## What you will do
Single out the lines of the material that contain "beside" and copy them.

_ _ _ _

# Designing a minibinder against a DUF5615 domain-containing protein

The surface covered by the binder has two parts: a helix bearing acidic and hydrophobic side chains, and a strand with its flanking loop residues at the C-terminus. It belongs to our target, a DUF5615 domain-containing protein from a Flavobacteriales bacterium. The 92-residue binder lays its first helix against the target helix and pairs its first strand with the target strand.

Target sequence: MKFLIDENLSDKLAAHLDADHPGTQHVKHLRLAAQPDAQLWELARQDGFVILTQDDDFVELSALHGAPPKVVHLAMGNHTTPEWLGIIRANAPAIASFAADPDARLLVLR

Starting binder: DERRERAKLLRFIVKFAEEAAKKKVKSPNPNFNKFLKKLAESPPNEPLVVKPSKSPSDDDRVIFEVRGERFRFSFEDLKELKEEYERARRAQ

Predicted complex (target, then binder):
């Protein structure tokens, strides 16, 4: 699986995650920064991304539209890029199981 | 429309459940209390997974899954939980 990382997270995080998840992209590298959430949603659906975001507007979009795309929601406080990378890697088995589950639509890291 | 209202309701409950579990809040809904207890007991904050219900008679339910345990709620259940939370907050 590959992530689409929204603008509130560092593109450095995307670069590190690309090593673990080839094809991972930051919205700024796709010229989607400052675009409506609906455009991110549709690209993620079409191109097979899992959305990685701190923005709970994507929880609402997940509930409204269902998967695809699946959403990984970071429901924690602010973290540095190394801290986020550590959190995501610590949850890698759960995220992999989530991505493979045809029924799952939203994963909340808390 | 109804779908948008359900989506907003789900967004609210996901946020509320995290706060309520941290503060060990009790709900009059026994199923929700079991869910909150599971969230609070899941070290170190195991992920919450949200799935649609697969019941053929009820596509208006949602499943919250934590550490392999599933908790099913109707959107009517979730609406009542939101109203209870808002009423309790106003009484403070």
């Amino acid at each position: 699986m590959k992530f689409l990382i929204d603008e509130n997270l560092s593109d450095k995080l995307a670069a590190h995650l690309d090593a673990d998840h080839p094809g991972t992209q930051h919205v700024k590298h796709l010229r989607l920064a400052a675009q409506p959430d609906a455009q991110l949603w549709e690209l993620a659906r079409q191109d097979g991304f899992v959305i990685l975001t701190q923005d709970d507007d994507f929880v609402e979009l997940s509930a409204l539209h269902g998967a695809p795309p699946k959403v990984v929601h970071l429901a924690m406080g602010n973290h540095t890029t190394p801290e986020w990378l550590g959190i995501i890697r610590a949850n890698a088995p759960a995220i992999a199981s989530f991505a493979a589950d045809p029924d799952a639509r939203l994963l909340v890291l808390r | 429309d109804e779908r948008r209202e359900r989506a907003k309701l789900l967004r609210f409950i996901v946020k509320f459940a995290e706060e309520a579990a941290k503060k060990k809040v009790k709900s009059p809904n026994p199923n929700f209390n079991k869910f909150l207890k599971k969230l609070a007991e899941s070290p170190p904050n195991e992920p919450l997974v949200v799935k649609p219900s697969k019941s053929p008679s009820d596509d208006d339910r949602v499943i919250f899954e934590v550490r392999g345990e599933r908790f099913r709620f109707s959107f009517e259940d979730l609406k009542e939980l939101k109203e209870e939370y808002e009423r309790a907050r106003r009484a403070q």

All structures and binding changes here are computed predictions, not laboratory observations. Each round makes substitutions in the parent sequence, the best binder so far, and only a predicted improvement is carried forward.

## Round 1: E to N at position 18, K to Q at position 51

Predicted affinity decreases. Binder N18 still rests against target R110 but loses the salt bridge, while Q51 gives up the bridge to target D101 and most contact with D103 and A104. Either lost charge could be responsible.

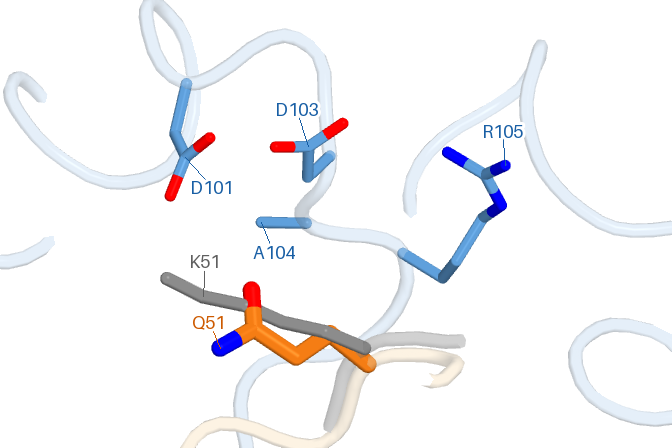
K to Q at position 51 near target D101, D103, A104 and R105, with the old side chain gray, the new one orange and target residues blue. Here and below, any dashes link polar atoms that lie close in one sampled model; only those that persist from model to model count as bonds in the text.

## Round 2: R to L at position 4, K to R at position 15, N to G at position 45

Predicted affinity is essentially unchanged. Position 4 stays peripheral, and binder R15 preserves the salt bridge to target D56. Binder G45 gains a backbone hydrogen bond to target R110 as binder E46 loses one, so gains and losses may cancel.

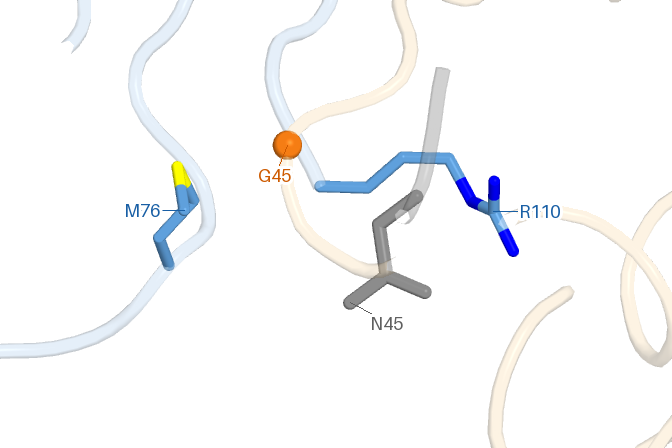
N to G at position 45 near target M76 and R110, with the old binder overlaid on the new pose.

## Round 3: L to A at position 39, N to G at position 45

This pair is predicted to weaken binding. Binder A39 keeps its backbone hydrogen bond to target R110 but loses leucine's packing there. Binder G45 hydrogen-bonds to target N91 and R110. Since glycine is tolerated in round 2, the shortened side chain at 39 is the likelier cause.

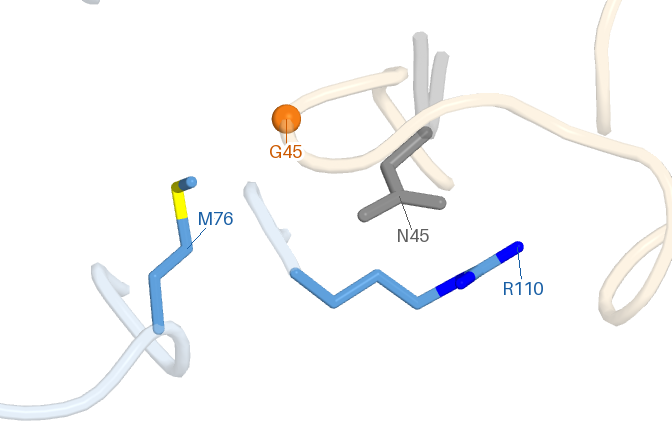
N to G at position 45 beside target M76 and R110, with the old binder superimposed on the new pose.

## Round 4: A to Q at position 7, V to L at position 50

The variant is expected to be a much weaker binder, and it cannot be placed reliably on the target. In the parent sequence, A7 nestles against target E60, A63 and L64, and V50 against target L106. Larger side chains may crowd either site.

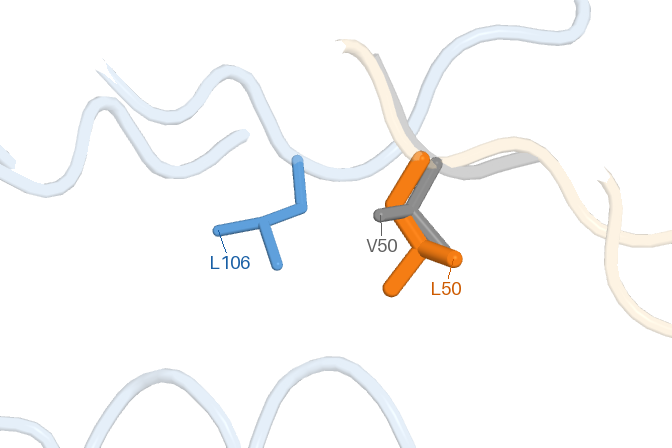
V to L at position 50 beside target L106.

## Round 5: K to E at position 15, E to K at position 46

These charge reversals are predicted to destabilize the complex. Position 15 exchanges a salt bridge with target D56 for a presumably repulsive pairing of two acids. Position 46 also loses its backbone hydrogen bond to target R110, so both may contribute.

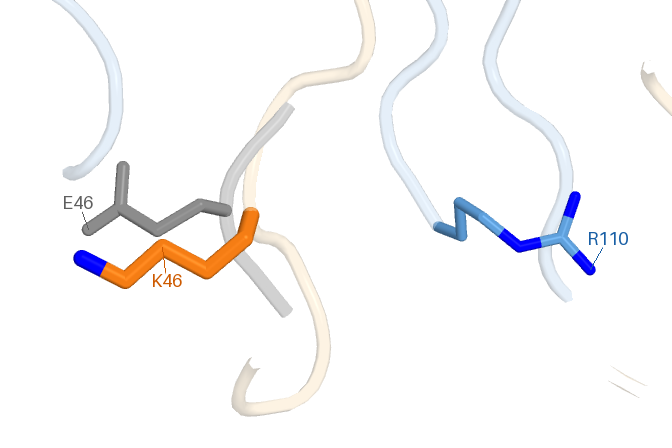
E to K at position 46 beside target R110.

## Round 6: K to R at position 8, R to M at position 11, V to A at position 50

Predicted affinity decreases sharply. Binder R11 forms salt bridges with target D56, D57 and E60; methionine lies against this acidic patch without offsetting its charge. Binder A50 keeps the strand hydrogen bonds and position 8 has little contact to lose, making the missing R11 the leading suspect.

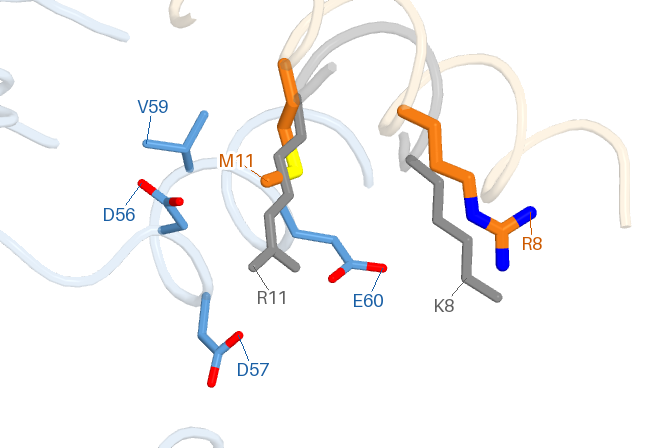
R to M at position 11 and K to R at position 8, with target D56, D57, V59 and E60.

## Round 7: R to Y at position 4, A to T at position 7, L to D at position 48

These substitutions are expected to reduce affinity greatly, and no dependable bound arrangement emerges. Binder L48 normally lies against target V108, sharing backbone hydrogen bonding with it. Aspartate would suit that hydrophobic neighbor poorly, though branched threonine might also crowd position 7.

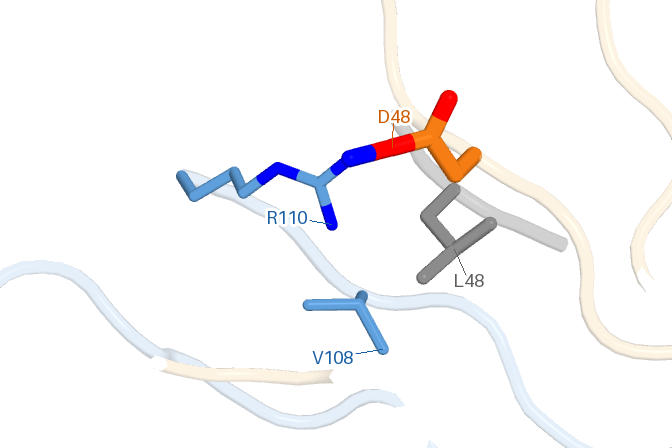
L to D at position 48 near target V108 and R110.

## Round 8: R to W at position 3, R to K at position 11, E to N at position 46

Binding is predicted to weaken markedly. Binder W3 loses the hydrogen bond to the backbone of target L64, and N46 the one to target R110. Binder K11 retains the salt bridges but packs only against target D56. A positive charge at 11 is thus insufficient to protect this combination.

_ _ _ _

## Response to this task
N to G at position 45 beside target M76 and R110, with the old binder superimposed on the new pose.
V to L at position 50 beside target L106.
E to K at position 46 beside target R110.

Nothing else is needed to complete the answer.